Assets climbed by $28 billion, almost three times the gain in the same year-earlier period, the bank said in a report e-mailed late yesterday. Rising prices accounted for about half of the growth, it said. The figures exclude hedge funds' direct holdings in futures markets.

``The investment community as a whole is still underinvested in commodities,'' Kevin Norrish, analyst at Barclays Capital, the securities unit of London-based Barclays Plc, said by telephone.
Pension funds and other money mangers boosted holdings of commodities as the asset class outperformed stocks and bonds, and the dollar fell to a record low against the euro. Prices for oil, wheat and gold climbed to all-time highs this year.

The Astmax Commodity Index, the best-performing commodity index of those tracked by Bloomberg, climbed 14 percent in the first quarter, while the Standard & Poor's 500 Index of stocks declined 9.9 percent. U.S. Treasuries have returned investors 2.6 percent in the period, according to Merrill Lynch & Co. indexes.
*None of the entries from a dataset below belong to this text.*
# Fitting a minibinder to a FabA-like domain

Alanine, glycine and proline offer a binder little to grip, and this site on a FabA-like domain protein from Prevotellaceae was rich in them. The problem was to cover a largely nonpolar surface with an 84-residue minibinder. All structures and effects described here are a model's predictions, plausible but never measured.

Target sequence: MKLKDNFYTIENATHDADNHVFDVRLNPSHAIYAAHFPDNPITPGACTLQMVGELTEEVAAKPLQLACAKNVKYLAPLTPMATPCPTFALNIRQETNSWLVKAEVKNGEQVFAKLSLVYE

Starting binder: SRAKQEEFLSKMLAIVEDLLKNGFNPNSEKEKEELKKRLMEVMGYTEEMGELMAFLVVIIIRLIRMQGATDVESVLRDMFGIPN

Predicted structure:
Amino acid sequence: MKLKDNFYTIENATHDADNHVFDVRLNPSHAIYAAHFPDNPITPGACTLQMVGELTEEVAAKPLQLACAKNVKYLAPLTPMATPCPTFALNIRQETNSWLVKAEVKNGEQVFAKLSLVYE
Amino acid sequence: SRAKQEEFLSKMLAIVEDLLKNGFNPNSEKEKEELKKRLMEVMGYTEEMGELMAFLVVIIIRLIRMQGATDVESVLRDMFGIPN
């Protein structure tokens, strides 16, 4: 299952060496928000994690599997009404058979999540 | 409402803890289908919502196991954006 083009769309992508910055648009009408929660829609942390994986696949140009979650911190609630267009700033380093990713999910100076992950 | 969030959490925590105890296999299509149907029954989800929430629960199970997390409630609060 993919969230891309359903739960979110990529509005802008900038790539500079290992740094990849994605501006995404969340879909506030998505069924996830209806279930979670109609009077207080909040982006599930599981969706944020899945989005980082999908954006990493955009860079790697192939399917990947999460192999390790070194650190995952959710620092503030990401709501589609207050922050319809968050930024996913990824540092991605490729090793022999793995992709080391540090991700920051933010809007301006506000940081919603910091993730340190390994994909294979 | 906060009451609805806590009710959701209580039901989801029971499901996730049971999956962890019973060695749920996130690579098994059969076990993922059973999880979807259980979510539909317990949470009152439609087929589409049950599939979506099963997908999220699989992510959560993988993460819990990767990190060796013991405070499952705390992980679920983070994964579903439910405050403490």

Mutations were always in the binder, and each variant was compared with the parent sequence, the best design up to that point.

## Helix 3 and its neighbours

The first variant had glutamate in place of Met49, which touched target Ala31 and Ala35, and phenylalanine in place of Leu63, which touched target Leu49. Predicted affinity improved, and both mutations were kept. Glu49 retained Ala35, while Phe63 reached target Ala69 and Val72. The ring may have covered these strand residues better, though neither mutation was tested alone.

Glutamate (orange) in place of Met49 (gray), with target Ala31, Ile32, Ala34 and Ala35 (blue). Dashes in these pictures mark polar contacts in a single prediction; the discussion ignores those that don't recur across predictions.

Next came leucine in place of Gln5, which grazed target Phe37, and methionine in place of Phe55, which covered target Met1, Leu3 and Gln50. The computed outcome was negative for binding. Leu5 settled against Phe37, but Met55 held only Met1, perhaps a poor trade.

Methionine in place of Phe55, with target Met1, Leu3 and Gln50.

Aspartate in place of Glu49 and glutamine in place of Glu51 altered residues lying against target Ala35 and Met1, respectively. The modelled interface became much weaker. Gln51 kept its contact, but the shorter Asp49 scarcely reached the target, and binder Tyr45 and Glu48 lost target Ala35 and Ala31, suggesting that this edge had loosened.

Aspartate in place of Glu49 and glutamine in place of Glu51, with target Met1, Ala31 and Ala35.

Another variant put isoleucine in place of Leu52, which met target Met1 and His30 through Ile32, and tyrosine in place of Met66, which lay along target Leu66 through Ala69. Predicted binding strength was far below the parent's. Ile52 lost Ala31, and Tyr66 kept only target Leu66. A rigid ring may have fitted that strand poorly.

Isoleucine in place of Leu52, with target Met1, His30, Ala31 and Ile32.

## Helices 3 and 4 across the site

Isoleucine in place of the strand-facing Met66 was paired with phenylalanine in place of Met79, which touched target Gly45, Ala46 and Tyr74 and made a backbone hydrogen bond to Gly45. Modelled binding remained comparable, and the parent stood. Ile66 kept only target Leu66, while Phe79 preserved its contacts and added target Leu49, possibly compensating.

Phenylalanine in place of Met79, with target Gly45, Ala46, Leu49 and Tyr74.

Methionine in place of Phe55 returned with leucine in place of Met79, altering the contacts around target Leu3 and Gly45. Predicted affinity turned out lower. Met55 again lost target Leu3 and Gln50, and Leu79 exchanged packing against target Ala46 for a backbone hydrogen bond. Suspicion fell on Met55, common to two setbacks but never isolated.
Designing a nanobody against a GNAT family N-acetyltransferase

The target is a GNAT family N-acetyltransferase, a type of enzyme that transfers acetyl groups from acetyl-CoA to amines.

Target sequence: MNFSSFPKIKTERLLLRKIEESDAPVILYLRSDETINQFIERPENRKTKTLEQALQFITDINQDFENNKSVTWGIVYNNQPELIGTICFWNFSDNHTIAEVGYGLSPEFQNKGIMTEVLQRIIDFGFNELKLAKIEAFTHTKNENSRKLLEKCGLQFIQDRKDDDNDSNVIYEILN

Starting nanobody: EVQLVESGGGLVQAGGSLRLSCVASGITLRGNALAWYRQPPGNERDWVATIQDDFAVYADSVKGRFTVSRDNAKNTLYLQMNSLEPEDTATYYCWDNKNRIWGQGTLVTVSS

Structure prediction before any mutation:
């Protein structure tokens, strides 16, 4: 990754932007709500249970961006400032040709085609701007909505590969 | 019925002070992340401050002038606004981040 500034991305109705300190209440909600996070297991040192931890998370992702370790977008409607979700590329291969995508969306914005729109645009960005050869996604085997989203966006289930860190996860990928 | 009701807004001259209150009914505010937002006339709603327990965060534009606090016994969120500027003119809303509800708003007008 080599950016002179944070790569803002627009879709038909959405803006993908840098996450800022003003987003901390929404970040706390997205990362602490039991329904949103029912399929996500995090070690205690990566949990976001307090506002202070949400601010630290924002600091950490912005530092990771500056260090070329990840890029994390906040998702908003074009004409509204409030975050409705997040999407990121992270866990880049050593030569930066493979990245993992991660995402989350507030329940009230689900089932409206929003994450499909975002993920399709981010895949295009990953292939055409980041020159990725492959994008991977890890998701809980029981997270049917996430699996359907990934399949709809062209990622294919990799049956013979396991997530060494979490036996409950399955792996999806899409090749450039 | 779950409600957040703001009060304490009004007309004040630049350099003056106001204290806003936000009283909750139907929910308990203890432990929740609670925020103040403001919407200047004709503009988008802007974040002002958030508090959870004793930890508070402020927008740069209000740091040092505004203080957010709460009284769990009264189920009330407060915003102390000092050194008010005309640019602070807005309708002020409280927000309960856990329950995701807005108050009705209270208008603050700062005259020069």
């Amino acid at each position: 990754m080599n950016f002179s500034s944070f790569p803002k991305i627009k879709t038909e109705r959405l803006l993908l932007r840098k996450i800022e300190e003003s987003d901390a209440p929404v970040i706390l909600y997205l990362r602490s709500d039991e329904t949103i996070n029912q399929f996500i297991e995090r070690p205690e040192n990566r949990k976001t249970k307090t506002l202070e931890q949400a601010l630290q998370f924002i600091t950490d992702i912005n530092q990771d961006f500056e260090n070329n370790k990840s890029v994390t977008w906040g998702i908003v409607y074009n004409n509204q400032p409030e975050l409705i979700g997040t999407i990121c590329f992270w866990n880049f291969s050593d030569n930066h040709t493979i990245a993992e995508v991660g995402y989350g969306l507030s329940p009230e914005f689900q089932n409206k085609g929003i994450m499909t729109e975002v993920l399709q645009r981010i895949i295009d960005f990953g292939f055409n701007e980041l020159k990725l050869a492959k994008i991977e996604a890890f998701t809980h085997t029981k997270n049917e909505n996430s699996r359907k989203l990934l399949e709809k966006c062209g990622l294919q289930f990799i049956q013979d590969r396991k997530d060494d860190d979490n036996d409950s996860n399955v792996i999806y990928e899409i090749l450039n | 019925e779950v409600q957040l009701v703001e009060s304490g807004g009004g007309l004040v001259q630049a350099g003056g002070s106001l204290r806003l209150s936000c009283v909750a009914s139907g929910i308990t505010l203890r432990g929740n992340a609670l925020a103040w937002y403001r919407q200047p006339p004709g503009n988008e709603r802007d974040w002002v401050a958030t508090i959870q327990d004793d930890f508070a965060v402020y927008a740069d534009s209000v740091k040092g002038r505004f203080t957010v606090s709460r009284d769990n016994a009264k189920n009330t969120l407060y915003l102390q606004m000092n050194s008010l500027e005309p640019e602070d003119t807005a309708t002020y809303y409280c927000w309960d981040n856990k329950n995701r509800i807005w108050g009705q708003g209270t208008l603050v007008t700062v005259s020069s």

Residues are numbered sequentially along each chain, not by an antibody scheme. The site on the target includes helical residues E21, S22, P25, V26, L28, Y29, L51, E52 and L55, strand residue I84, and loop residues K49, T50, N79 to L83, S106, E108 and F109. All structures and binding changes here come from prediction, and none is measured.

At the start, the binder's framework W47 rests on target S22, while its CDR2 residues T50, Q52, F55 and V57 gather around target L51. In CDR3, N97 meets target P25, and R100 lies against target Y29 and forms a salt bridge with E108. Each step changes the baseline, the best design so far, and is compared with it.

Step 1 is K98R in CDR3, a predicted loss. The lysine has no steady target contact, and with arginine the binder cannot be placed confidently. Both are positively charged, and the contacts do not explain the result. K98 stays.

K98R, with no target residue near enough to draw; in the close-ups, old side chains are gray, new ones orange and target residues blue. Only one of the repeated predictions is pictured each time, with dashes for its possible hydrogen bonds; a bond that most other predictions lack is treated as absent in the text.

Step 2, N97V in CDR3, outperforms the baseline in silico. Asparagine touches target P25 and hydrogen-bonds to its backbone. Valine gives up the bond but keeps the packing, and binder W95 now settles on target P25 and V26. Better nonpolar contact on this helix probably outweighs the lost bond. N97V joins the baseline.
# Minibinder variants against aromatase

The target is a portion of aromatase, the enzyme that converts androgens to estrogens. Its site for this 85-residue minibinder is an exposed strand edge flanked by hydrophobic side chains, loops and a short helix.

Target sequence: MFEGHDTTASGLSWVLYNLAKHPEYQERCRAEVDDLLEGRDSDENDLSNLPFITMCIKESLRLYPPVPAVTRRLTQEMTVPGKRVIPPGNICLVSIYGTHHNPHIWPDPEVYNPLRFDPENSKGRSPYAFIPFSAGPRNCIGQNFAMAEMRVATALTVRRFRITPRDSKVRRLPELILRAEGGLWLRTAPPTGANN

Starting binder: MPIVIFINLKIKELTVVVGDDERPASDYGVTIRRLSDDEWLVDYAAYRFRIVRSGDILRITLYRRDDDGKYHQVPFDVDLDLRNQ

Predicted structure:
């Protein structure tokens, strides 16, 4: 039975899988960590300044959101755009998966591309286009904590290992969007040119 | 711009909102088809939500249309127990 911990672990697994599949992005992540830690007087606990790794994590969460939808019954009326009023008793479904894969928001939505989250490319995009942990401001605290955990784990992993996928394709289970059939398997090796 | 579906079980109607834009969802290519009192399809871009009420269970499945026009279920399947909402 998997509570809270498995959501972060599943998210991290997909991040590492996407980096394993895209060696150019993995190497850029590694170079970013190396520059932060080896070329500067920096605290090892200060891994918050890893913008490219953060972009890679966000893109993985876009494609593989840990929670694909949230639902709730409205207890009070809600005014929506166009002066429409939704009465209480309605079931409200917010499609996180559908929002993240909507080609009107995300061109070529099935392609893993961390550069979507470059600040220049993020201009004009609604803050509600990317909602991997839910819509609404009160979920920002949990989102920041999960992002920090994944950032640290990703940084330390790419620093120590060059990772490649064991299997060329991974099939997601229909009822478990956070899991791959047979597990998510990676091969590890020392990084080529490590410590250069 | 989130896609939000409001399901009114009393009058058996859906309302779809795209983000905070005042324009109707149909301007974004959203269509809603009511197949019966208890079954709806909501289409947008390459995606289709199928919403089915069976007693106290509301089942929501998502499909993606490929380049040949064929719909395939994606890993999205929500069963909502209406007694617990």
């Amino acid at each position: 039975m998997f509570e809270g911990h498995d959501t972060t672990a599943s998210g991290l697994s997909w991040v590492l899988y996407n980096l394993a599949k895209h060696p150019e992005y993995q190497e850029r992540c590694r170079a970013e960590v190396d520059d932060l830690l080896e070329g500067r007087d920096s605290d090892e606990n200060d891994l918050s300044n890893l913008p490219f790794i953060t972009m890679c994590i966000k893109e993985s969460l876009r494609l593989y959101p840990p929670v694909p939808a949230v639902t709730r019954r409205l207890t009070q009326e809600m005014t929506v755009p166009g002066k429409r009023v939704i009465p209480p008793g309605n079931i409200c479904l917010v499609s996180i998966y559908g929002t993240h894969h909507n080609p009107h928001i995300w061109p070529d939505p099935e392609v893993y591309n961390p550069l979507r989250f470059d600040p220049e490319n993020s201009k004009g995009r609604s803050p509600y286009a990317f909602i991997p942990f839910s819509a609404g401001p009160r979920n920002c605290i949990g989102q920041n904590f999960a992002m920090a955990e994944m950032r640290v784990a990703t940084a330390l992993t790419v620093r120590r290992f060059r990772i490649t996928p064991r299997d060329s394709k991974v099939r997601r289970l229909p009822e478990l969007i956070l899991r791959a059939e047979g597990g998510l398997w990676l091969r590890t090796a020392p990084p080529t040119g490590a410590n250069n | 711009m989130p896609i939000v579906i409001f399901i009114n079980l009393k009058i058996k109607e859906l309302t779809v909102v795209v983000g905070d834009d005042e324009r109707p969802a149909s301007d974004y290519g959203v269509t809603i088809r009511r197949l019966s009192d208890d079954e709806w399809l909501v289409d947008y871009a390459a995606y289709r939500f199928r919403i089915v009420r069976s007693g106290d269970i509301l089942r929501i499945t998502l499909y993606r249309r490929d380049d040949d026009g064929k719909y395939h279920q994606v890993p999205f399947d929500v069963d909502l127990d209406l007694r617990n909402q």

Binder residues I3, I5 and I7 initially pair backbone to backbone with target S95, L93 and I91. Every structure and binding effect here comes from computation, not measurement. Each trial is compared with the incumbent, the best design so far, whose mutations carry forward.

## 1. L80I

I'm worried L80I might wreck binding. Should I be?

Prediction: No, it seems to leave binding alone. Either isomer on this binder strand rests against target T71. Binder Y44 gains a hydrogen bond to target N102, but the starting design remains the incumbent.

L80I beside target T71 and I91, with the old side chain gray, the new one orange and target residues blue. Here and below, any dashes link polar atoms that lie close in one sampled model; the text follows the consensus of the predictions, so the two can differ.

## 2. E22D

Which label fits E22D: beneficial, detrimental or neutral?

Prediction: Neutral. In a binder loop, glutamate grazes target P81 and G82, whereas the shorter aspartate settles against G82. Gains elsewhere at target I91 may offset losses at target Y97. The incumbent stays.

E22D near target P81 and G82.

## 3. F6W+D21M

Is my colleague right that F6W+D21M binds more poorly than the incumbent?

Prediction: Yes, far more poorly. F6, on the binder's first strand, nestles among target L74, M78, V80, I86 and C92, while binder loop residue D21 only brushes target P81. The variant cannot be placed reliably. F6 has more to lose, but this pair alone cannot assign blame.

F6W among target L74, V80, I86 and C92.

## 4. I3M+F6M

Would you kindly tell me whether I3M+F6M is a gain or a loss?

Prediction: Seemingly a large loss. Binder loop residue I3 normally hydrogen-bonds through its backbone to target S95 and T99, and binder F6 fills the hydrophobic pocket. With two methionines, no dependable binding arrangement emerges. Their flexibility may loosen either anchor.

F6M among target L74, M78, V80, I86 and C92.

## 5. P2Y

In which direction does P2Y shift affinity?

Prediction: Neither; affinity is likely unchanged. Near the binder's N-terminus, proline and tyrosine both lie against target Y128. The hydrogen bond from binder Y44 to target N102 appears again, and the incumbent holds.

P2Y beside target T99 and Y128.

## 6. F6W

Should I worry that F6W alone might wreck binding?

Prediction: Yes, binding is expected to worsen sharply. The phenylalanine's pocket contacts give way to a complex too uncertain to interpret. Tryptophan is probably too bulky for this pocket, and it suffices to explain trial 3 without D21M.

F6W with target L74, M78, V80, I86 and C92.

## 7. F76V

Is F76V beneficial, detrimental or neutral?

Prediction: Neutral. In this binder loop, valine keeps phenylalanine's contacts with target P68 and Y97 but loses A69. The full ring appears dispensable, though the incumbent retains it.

Investments in funds tracking commodity indexes rose by $14 billion to $139 billion, while holdings in exchange-traded commodity products grew by almost $7 billion to $45.8 billion, Barclays said. . . . More than $4 billion was invested in so-called structured products linked to commodities, the bank said. Such products are tailor-made securities designed for clients when standardized contracts and indexes won't fulfill their needs, or when investors are restricted from using derivatives to gain access to a particular asset class.